The journey back to the city went up without a hitch, other than the minibus stopping every now and then and the driver having short, disjointed conversations with some of the other passengers, and dropping them at various points around the city.

However, when it came to dropping me and Washington off, things became a little more difficult. We finally reached the city of Bangkok, but I had yet to see any familiar landmarks in order to gain my bearings. “Where are we?” I called out to the driver. I got no reply, and it was only then that I realised that while the travel agent assured us we would be dropped in the middle of the city, this driver spoke hardly any English, so could not tell us where we were or where we were going. So you can imagine my frustration when, after driving through the streets of Bangkok for nearly two hours, we didn’t seem to be anywhere near the familiar the city centre. It didn’t help that it was now well into the afternoon, and we were caught in the gridlock of peak hour traffic. I even got my map out and motioned the driver to show me where we were, but he gave it a blank, vacant stare that filled me with horror – the idea that our driver didn’t even know where we were was too much to bear. I’d now been more or less awake for 27 hours, and 15 of them had been in transit. I wanted to scream, and yell and swear at the driver, at the incompetence of both him and the agent and the whole mess of an ordeal that had been my journey back to Bangkok. I was exhausted and furious, but I knew that getting mad would achieve absolutely nothing, so I resigned to my fate and crawled to the back of the minibus to lie down along the back seats, since by now Washington and I were the only passengers left.

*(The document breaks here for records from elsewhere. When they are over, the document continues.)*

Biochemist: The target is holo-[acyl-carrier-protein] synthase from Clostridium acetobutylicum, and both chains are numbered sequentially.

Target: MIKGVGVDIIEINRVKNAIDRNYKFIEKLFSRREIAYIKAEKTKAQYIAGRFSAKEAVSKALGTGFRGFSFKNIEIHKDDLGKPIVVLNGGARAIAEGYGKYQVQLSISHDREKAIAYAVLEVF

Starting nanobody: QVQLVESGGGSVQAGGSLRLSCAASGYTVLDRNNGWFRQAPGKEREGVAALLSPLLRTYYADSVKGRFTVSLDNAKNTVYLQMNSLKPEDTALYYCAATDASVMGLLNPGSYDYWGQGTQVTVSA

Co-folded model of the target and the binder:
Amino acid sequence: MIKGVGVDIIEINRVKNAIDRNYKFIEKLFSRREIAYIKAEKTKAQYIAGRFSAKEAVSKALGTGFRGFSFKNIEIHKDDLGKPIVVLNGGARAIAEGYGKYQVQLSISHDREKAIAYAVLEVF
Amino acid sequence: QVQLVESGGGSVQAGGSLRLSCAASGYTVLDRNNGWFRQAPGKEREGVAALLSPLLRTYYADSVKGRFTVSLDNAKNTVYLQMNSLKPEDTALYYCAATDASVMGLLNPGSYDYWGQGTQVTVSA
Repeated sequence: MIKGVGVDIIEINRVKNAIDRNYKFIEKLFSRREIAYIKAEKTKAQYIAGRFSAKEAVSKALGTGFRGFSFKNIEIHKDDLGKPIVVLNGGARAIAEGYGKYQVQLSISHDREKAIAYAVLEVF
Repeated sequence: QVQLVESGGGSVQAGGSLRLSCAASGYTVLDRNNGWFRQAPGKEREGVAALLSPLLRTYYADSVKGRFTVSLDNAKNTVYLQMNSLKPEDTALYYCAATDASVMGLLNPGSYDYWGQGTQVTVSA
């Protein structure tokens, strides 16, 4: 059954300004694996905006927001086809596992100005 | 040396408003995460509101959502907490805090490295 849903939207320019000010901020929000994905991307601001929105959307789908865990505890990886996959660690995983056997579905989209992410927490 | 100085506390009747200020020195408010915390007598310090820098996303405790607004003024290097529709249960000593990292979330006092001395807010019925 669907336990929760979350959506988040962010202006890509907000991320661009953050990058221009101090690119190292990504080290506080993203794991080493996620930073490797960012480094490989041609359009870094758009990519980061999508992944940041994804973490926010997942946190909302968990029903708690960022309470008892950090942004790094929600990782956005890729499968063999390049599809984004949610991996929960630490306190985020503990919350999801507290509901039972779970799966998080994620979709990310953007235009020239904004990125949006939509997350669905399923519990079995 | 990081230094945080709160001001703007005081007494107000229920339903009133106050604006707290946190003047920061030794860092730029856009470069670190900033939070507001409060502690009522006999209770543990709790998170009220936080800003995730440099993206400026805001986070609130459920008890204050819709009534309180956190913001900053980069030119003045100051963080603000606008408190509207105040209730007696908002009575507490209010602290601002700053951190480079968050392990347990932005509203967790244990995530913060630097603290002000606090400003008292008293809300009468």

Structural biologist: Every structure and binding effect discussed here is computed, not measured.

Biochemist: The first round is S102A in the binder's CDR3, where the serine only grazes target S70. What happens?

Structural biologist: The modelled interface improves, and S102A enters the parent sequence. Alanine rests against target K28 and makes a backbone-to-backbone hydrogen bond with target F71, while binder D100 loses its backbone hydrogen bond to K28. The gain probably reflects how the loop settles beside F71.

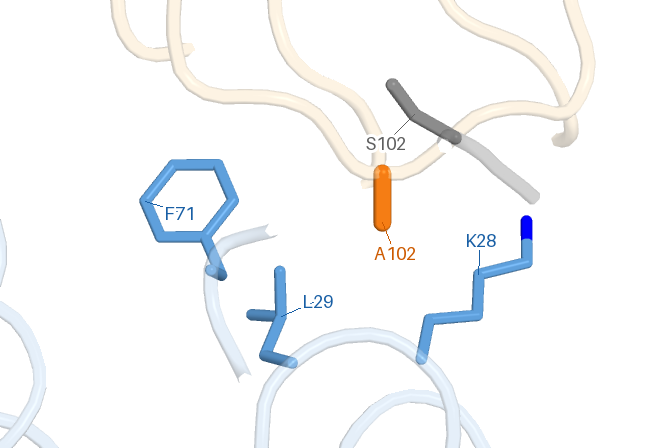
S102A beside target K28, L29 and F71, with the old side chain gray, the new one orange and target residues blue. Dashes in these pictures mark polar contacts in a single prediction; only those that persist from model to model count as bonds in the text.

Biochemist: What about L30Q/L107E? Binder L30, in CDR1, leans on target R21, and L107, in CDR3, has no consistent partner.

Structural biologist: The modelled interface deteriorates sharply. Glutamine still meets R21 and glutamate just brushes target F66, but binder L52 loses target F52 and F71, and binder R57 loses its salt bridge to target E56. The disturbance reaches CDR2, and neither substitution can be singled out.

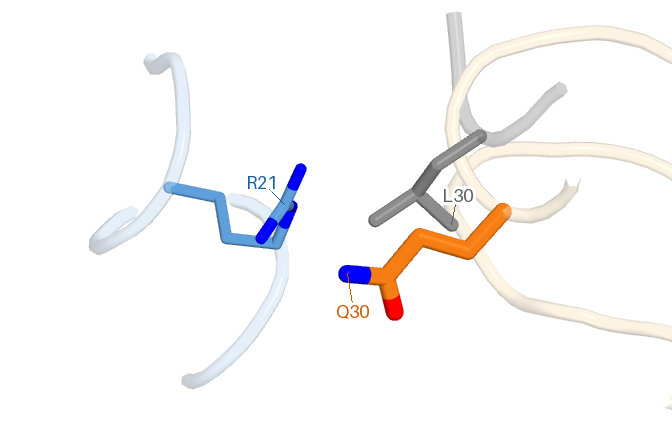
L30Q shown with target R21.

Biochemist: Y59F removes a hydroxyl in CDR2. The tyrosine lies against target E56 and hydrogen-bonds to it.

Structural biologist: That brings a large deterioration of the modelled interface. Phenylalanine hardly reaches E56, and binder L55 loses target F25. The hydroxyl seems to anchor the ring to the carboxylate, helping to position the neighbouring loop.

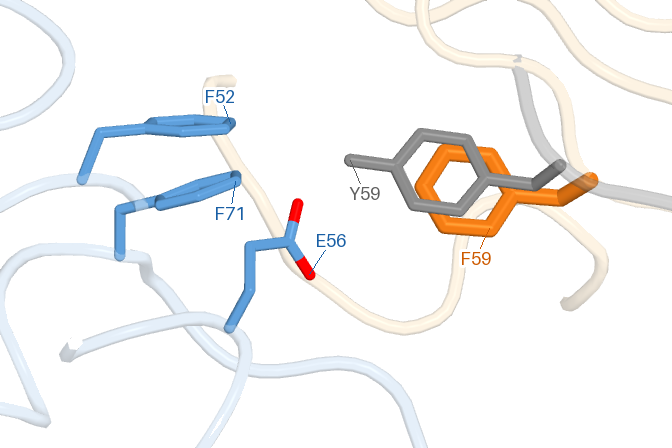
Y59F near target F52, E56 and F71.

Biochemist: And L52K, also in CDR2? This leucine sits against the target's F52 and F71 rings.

Eventually I saw a landmark that I recognised, Victory Monument, which was actually the drop off point we had agreed upon with the travel agent in the beginning. So I guess the driver had known where he was going all along. All the same, I scrambled out of that minibus and onto the streets of Bangkok as fast as my tired little legs could carry me. I never thought I would have been so happy to be back on the streets of Bangkok, but after being at the mercy of the minibus driver for so many hours it was a glorious feeling to know exactly where I was, and have control over my own direction and movements.

***

I made it back home to Bangkok in the end, but it definitely hadn’t needed to be such an ordeal. I’m not saying that all bus trips will be like that, but when you’re booking for a route as disjointed and unpredictable as Siem Reap to Bangkok, or probably anything that involves that border crossing, there’s a lot of wiggle room for transit companies to shove you in wherever you fit and make a great profit on the sleeper ticket that you thought you were purchasing. Thankfully most of my travels for the next few months will be exclusively on trains, because the couple of weeks I spent travelling back to Bangkok from Siagon had seen me on enough buses to last me for quite some time.